We use GitHub issues to track bugs and errors. If you run into an issue with the project:
- Open an Issue.
- Explain the behavior you would expect and the actual behavior.
- Please provide as much context as possible and describe the reproduction steps that someone else can follow to recreate the issue on their own.
- Provide the information you collected in the previous section.
We will then take care of the issue as soon as possible.
This section guides you through submitting an enhancement suggestion for NuGetForUnity, including completely new features and minor improvements to existing functionality. Following these guidelines will help maintainers and the community to understand your suggestion and find related suggestions.
- Make sure that you are using the latest version.
- Read the Documentation (README.md) carefully and find out if the functionality is already covered, maybe by an individual configuration.
- Perform a search to see if the enhancement has already been suggested. If it has, add a comment to the existing issue instead of opening a new one.
- Find out whether your idea fits with the scope and aims of the project. It's up to you to make a strong case to convince the project's developers of the merits of this feature.
Enhancement suggestions are tracked as GitHub issues.
- Use a clear and descriptive title for the issue to identify the suggestion.
- Provide a step-by-step description of the suggested enhancement in as many details as possible.
- Describe the current behavior and explain which behavior you expected to see instead and why. At this point you can also tell which alternatives do not work for you.
- Explain why this enhancement would be useful to most NuGetForUnity users. You may also want to point out the other projects that solved it better and which could serve as inspiration.
We are using pull requests to add new features, no direct commits to master. To develop a new feature:
- First create a branch on your own fork.
- When you finish the development create a Pull Request.
- We will then review the changes.
- The GitHub Action will enure everything builds, the unit tests are running successfully and some test projects that include NuGet packages imported using NuGetForUnity build successfully.

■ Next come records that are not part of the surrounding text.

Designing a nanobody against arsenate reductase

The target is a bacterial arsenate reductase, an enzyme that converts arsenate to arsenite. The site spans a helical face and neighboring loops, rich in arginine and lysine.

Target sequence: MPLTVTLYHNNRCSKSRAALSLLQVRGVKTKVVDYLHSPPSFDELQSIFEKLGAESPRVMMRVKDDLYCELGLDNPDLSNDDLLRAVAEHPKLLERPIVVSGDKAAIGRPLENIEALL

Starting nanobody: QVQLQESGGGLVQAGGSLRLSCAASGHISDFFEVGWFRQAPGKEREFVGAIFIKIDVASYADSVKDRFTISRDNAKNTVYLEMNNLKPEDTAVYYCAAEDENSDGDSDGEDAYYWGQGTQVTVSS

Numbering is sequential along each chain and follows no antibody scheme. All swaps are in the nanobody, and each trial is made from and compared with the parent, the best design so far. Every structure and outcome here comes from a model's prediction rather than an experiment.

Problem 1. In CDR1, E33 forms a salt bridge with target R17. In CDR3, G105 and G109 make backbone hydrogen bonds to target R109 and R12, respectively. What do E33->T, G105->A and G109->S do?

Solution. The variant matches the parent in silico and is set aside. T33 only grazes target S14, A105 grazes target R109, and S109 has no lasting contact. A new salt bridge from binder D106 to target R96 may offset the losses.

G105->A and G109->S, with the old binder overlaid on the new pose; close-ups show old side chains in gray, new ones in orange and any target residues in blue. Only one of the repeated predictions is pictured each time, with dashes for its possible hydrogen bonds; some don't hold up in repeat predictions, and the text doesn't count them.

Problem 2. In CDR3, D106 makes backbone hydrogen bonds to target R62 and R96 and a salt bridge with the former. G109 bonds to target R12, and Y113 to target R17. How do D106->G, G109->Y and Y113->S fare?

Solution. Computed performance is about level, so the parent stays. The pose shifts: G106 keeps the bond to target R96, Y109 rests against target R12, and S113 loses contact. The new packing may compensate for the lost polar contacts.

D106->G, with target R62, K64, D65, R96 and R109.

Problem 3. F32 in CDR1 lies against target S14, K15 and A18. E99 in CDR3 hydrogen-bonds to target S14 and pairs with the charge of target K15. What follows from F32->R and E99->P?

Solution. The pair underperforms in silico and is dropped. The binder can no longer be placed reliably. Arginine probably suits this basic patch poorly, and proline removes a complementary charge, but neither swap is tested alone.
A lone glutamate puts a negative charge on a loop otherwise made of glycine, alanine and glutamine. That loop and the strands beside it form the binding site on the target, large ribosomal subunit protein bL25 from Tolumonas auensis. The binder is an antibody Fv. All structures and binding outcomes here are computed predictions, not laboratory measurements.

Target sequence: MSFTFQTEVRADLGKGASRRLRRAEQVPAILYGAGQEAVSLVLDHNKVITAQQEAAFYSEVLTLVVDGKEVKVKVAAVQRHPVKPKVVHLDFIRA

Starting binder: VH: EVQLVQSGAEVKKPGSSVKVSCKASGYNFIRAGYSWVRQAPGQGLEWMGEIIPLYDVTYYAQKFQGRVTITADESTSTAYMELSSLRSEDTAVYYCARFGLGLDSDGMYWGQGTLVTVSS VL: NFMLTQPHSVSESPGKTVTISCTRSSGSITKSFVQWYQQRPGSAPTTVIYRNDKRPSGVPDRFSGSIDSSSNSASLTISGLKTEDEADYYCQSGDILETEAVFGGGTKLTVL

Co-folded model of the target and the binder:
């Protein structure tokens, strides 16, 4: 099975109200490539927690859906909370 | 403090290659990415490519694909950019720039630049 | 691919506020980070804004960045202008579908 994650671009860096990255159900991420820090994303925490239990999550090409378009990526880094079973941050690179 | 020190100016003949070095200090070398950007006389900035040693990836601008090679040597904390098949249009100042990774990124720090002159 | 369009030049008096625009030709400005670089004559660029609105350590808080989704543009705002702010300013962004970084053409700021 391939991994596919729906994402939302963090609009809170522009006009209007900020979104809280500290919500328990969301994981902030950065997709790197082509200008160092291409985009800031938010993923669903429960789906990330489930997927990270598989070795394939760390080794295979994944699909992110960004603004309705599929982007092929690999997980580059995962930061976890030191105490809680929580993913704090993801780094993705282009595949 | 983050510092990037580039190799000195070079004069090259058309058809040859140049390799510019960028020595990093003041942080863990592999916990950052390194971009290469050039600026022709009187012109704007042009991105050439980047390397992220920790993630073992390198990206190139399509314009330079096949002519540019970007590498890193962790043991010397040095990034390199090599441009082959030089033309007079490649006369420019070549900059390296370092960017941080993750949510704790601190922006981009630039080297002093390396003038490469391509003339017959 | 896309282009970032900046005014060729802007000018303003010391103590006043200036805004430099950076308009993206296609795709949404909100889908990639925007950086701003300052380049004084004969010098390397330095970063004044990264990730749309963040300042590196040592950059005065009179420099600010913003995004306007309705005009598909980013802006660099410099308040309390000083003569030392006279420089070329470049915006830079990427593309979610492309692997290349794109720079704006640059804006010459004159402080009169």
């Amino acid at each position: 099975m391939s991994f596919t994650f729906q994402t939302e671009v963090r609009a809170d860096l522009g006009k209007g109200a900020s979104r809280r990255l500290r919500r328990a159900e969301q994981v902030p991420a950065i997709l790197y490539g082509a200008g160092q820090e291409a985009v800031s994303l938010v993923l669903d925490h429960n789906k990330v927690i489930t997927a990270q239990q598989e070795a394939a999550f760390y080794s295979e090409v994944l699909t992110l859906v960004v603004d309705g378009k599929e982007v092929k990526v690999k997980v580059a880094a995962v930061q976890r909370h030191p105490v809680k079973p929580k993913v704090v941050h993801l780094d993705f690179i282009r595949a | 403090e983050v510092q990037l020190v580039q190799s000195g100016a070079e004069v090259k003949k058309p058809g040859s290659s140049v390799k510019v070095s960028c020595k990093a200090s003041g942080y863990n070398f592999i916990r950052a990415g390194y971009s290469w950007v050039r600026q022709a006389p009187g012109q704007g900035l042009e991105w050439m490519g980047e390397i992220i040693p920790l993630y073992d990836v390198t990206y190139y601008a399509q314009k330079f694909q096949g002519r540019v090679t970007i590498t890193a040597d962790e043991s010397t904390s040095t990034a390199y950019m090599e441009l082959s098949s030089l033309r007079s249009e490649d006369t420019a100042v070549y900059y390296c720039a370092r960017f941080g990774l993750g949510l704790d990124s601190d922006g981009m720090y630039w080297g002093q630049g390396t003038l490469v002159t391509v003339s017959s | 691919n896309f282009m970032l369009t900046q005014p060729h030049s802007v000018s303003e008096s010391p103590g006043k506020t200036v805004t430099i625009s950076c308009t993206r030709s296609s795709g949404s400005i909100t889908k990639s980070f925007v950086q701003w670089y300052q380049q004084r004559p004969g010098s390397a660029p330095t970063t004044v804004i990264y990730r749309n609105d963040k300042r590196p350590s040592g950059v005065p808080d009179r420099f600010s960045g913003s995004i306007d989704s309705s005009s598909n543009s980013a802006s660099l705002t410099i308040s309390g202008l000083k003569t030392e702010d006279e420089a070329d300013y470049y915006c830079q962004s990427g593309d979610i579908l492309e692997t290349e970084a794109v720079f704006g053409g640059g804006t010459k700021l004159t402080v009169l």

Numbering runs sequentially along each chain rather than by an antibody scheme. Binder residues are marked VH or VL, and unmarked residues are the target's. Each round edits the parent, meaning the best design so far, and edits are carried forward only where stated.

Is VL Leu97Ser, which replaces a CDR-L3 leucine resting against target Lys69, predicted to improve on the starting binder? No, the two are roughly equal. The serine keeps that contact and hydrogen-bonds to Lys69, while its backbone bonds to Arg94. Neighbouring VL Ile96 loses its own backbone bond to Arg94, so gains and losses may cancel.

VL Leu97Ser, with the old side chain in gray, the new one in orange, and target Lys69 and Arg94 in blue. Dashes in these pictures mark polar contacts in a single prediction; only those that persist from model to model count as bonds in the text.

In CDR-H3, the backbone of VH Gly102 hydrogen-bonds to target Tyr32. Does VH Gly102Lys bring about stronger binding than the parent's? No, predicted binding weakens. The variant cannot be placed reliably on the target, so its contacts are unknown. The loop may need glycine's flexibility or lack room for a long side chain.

- The GitHub Action also creates a pre-release
.unitypackage
from the build to be able to import it in any Unity project without needing to wait for a new official release. - If everything is working and fits our Code Style we will merge the pull request. When merging please use the
Squash and merge
merge strategy to keep the commit history clean.

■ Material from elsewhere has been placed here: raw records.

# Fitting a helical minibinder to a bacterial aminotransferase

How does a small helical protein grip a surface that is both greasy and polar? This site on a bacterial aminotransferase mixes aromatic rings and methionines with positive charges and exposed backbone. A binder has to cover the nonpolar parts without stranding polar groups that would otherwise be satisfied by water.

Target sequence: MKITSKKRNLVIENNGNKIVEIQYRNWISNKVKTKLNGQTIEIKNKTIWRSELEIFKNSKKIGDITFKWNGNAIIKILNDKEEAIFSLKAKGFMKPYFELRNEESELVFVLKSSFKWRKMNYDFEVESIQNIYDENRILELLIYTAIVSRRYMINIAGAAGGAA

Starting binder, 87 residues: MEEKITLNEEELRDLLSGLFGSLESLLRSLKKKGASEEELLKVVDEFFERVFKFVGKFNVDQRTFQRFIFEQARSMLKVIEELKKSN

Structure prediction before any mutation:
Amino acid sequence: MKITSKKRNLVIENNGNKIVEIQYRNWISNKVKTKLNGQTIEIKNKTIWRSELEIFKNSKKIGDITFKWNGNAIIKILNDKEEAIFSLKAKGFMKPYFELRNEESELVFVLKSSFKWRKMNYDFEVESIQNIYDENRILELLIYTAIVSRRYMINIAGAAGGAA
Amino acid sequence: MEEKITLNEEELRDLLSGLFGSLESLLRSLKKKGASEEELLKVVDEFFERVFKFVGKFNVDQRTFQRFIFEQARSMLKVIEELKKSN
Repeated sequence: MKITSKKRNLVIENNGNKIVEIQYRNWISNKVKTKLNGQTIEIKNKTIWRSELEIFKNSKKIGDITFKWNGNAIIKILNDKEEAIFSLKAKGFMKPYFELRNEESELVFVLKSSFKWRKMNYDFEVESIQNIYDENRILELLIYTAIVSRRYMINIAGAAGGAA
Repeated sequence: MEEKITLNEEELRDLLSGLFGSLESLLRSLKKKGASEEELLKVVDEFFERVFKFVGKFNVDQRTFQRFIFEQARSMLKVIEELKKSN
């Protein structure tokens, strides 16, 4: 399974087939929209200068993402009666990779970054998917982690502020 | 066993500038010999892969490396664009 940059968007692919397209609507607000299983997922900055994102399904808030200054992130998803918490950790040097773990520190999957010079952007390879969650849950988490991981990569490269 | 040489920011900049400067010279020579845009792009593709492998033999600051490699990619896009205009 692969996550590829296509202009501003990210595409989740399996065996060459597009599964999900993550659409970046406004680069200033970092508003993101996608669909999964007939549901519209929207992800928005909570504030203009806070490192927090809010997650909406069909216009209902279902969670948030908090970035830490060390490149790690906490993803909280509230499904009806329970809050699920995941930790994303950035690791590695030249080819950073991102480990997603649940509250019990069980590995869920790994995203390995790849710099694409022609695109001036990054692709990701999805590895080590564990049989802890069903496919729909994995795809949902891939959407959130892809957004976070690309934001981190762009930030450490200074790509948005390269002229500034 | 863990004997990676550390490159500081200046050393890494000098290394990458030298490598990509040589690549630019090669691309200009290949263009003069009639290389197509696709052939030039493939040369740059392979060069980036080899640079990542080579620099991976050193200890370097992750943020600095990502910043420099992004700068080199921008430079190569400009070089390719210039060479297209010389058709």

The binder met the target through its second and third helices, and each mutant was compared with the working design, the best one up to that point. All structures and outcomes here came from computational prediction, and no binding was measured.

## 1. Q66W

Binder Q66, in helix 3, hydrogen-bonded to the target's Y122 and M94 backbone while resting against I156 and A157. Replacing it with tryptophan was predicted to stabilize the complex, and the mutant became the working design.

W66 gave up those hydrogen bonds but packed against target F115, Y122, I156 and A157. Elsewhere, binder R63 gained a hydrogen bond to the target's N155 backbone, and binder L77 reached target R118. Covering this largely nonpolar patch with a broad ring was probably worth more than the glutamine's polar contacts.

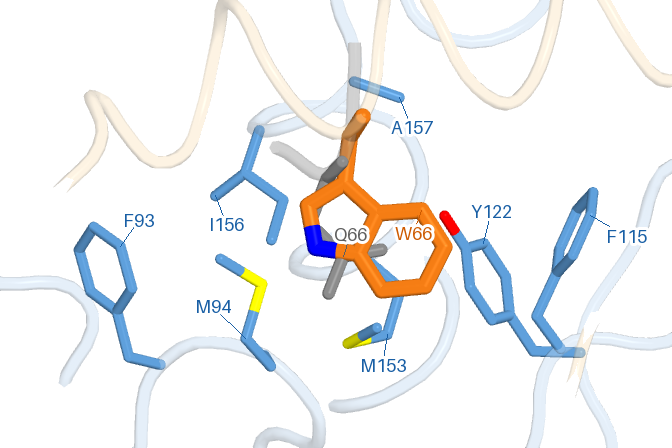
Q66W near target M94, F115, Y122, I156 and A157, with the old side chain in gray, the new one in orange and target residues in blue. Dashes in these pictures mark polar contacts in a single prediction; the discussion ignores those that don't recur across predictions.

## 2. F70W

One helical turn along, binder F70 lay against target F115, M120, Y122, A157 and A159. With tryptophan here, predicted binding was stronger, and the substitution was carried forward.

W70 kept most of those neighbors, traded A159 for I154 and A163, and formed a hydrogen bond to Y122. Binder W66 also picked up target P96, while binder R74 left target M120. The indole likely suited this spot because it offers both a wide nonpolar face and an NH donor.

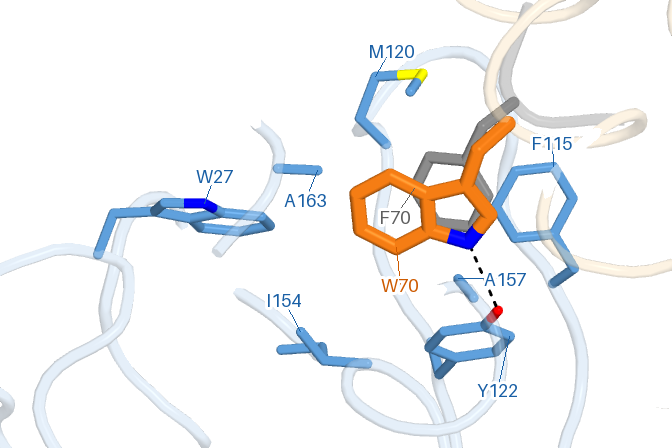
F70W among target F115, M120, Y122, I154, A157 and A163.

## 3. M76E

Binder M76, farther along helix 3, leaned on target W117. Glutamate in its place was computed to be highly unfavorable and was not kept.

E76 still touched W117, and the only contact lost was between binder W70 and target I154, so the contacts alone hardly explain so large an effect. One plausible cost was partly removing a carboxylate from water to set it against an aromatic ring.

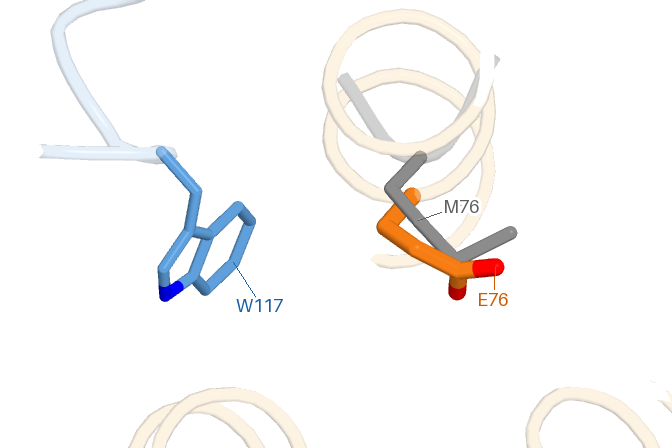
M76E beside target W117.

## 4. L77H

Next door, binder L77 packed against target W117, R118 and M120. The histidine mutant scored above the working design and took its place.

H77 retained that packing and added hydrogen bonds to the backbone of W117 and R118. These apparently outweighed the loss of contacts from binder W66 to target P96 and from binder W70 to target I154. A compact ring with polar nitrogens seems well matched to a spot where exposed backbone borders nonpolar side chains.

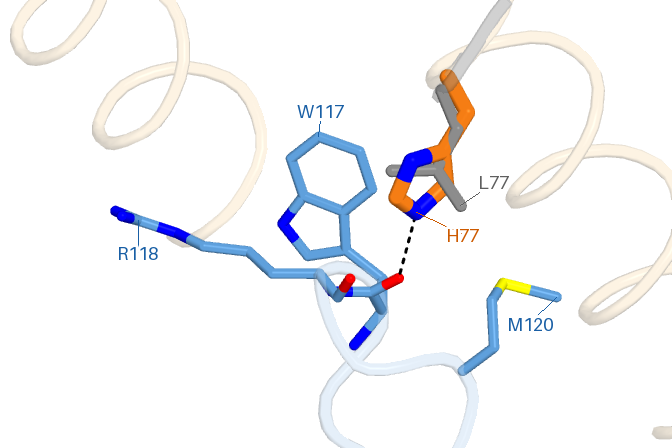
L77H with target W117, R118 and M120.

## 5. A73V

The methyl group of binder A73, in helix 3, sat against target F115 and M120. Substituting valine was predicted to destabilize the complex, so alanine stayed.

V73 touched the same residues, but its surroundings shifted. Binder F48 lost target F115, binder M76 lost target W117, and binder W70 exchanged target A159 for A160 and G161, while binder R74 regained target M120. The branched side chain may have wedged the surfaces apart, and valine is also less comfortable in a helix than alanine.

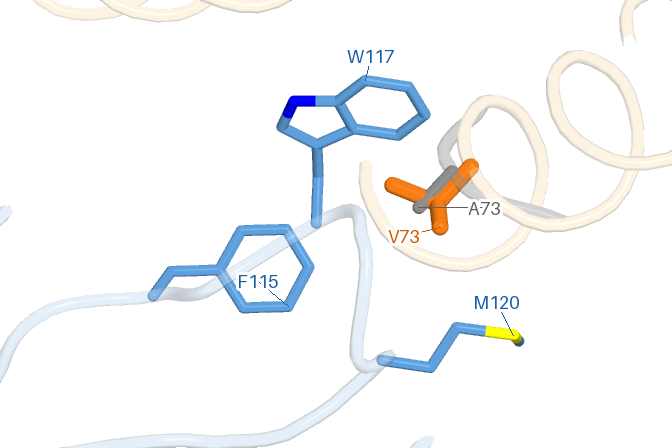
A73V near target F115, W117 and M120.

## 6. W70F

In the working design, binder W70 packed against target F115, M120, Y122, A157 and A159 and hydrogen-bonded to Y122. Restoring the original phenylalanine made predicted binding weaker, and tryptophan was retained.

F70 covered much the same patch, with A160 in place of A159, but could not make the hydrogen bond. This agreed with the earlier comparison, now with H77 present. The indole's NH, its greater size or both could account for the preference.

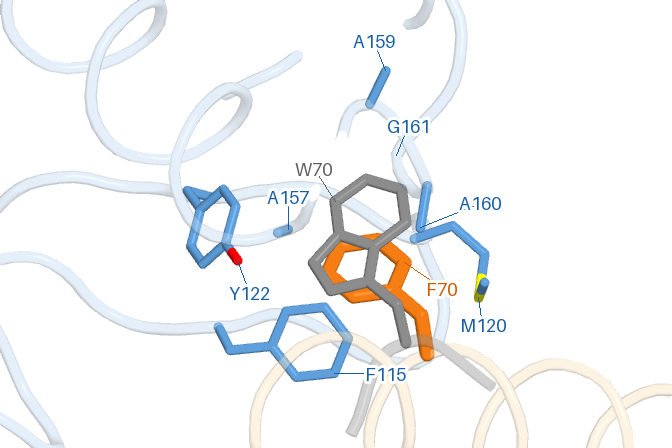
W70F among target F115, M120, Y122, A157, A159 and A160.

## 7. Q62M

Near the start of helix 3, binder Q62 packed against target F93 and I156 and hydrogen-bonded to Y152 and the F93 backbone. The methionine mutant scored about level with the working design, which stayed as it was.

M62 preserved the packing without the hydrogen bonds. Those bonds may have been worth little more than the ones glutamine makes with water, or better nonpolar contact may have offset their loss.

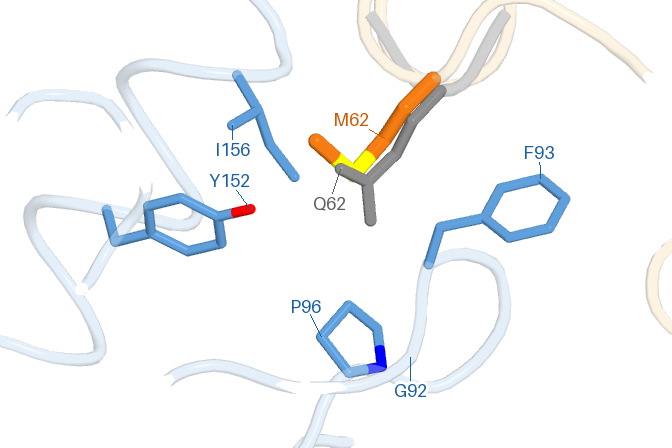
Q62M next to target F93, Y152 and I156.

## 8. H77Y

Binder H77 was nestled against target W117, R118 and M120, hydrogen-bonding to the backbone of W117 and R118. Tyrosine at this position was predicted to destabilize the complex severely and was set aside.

You can use any version of Unity to develop NuGetForUnity but you should only use features available in Unity version 2018.3+. The easiest way to edit and test code using a newer Unity version is by installing NuGetForUnity as a local package like in TestProjects/ImportAndUseNuGetPackages.
To run Unit-Tests you need Unity version 2018.4.30f1 as we support Unity version 2018.3+. Then open the NuGetForUnity.Tests project and run the tests using Unity Test Runner. Unit Tests are also run for each pull request using a GitHub Action.

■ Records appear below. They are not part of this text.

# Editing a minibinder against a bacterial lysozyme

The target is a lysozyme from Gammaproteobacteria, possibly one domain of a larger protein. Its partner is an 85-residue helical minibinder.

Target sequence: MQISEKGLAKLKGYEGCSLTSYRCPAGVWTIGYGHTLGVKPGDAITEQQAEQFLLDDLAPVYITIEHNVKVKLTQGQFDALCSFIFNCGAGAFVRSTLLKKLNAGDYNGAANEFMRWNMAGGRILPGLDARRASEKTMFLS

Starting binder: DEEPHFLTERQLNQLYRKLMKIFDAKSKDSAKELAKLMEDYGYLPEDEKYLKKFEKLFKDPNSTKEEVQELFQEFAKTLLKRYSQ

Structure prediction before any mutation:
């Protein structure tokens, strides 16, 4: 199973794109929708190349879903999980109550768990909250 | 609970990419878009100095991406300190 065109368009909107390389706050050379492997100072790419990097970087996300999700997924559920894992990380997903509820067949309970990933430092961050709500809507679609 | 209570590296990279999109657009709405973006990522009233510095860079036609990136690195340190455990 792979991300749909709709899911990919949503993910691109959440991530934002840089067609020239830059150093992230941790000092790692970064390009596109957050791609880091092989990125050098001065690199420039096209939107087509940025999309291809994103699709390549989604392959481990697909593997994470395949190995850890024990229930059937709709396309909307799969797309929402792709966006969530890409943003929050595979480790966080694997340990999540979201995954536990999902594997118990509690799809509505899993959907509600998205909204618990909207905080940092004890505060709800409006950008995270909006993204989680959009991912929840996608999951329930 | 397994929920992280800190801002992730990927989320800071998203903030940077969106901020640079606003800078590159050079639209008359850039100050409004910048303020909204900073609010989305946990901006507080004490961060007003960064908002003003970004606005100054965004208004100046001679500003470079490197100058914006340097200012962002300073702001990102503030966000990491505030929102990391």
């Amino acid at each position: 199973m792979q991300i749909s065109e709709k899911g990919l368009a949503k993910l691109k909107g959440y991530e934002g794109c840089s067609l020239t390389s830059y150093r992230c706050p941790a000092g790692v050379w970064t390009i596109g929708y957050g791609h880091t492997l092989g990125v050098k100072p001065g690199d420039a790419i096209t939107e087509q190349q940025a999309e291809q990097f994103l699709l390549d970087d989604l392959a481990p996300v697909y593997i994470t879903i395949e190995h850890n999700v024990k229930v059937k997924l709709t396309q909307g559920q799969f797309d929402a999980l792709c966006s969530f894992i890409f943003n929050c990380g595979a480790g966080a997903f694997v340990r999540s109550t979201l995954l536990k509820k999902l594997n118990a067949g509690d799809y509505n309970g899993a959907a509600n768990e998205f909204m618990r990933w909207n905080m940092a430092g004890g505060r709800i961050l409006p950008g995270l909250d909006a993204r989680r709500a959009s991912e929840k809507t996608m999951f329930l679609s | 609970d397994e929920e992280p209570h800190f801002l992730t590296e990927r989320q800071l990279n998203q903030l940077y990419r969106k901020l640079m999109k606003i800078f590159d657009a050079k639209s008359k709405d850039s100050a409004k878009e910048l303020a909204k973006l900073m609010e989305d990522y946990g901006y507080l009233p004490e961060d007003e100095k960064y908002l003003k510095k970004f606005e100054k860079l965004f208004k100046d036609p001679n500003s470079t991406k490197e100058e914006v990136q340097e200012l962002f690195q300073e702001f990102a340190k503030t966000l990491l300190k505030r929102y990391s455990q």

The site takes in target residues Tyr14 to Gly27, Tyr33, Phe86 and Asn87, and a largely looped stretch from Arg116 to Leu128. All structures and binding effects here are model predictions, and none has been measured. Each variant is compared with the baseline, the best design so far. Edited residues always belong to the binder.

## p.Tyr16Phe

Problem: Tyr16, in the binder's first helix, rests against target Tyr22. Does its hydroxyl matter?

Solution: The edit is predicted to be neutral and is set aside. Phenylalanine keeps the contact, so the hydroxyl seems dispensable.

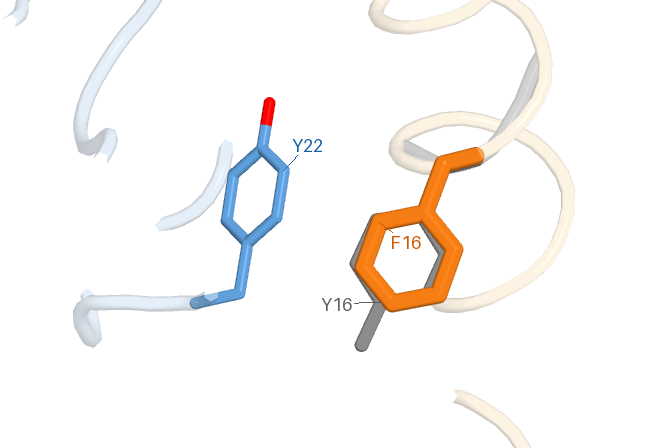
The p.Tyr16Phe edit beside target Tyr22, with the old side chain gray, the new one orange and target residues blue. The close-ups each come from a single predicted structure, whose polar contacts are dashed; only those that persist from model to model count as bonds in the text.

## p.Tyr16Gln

The code style of NuGetForUnity is based on the Microsoft C# Coding Conventions, but with some slight adjustments so we don't use prefixes for naming fields private IWorkerQueue workerQueue;
instead of private IWorkerQueue _workerQueue;
. The naming convention and some other coding conventions are checked using code analyzers (e.g. StyleCop) or the IDE. The configuration for them are in the .editorconfig and some are inside Directory.Build.props.
To ensue a consistent code style we use pre-commit. It includes running ReSharper Command Line Tools (JetBrains.ReSharper.GlobalTools) to format C# code and ensures file-layout (e.g. places fields at the top of the file). To install the pre-commit hook just use the following commands or follow the documentation at pre-commit.
# Install the pre-commit tool, needs python including pip.
pip install pre-commit
# Enable the pre-commit hook so the auto-formatter runes on every commit. Need to be run inside the repository root.
pre-commit install
The auto-formatter can also be run manually using format-staged.ps1 or format-all.ps1.